Se trata de un ámbito práctico en el que Clinicas debería plantear preguntas en las primeras fases del proceso de puesta en marcha del estudio: ¿Cómo se detectarán las señales de seguridad procedentes de los ensayos clínicos en fase de desarrollo (DHT)? ¿Cuál es el plazo previsto para que el investigador las revise? ¿Qué procedimientos de escalado se han establecido en caso de que no sea posible contactar en persona con un participante que sufra un evento adverso?
4. El grado de madurez tecnológica es ahora un factor a tener en cuenta en la cualificación de los centros
El anexo 2 deja claro que compañías farmacéuticas debe evaluar las necesidades de formación y apoyo técnico de los investigadores Clinicas a la hora de planificar ensayos con metodologías novedosas, y que dicha evaluación debe servir de base tanto para la elaboración del protocolo como para la selección de los centros. Desde la perspectiva de los centros, esto significa que la capacidad para dar soporte a la recopilación de datos basada en DHT, a las plataformas de visitas a distancia, a las herramientas de consentimiento electrónico y, potencialmente, a la gestión de los productos en investigación directamente con los participantes, es cada vez más relevante para la competitividad de un centro a la hora de participar en un estudio.
Clinicas Las empresas que han invertido en sistemas electrónicos diseñados específicamente para este fin y validados, y que pueden demostrar que su personal está formado y que sus procesos están documentados, están mejor preparadas para afrontar las inspecciones y para atraer a los « compañías farmacéuticas » que necesitan demostrar el cumplimiento de las buenas prácticas clínicas (BPC) en diseños de ensayos complejos.
Una visión más amplia
El anexo 2 no introduce principios fundamentalmente nuevos. Lo que hace es aplicar los principios establecidos de las Buenas Prácticas Clínicas (BPC), como la protección de los participantes, la integridad de los datos, la responsabilidad de los investigadores y la supervisión del promotor, a la realidad de cómo se llevan a cabo los ensayos en la actualidad. Los elementos descentralizados, los diseños pragmáticos y los datos del mundo real ya no son conceptos emergentes que se prueban de forma marginal en la investigación clínica. Cada vez son más fundamentales para el diseño de los ensayos compañías farmacéuticas estudios , y el anexo 2 formaliza las expectativas de las BPC que conllevan.
Para las organizaciones que ya han ido desarrollando su infraestructura operativa y de cumplimiento normativo en torno a estas metodologías, el Anexo 2 confirma en gran medida la dirección que han seguido. Para aquellas que aún están tratando de ponerse al día, las directrices ofrecen un marco claro sobre lo que es necesario tener en marcha.

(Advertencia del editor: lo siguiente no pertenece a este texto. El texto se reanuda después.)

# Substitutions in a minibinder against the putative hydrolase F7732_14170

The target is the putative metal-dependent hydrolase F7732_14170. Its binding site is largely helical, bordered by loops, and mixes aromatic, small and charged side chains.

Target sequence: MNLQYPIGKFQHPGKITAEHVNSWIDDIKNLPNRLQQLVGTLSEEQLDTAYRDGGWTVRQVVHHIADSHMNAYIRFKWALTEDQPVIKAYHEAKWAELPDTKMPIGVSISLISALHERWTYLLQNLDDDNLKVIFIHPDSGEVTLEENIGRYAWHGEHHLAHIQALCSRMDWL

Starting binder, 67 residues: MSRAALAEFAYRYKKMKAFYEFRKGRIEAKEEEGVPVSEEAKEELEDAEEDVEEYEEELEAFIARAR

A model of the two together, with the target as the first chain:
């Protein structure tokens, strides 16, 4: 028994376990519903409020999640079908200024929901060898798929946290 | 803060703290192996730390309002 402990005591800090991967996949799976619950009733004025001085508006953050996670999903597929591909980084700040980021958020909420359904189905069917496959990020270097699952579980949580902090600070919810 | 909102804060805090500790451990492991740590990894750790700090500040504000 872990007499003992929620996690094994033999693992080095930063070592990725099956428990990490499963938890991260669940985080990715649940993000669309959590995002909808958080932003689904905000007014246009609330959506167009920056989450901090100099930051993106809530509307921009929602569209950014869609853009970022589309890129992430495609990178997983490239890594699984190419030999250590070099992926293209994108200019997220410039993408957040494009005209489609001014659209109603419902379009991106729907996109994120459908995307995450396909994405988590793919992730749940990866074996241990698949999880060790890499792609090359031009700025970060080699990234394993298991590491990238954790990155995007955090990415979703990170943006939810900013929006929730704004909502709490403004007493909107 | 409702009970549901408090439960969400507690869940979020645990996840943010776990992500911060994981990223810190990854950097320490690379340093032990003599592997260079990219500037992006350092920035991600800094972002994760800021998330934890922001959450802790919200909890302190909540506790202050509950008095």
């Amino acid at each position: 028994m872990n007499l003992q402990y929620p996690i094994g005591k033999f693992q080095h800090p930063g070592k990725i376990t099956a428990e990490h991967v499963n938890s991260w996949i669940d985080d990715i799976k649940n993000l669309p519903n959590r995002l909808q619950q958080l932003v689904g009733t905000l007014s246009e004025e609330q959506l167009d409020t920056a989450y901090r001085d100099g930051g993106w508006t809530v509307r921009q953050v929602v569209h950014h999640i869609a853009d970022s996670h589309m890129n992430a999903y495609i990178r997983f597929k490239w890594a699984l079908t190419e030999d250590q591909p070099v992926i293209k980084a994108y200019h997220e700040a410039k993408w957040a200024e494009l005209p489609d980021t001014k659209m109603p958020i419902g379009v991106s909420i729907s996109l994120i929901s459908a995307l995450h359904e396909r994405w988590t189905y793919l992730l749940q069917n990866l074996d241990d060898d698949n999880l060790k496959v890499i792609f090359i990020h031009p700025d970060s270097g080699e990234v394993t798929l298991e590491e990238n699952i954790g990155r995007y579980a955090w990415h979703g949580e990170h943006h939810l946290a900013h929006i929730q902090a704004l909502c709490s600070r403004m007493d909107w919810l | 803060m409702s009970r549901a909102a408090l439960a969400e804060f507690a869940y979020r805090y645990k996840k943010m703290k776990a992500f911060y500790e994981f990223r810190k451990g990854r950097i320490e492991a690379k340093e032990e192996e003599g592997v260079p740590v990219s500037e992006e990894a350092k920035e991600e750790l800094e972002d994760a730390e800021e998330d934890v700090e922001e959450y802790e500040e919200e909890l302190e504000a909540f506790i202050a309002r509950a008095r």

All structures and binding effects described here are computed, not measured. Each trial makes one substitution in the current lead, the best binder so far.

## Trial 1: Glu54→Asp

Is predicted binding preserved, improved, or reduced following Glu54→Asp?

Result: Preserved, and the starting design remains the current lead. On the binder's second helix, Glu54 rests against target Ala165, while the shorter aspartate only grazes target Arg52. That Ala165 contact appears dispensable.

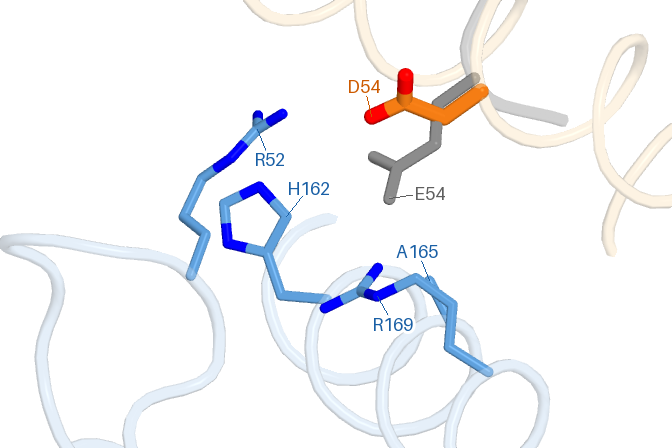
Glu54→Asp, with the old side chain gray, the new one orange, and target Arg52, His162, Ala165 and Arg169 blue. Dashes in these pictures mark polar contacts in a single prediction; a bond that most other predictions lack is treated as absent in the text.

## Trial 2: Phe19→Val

En resumen, tanto para compañías farmacéuticas como para Clinicas: lean el Anexo 2 junto con la directriz principal E6(R3) y el Anexo 1, evalúen sus procesos actuales en función de las expectativas que en ellos se establecen y den prioridad a la colaboración temprana con las autoridades reguladoras, con sus proveedores de tecnología y entre ustedes.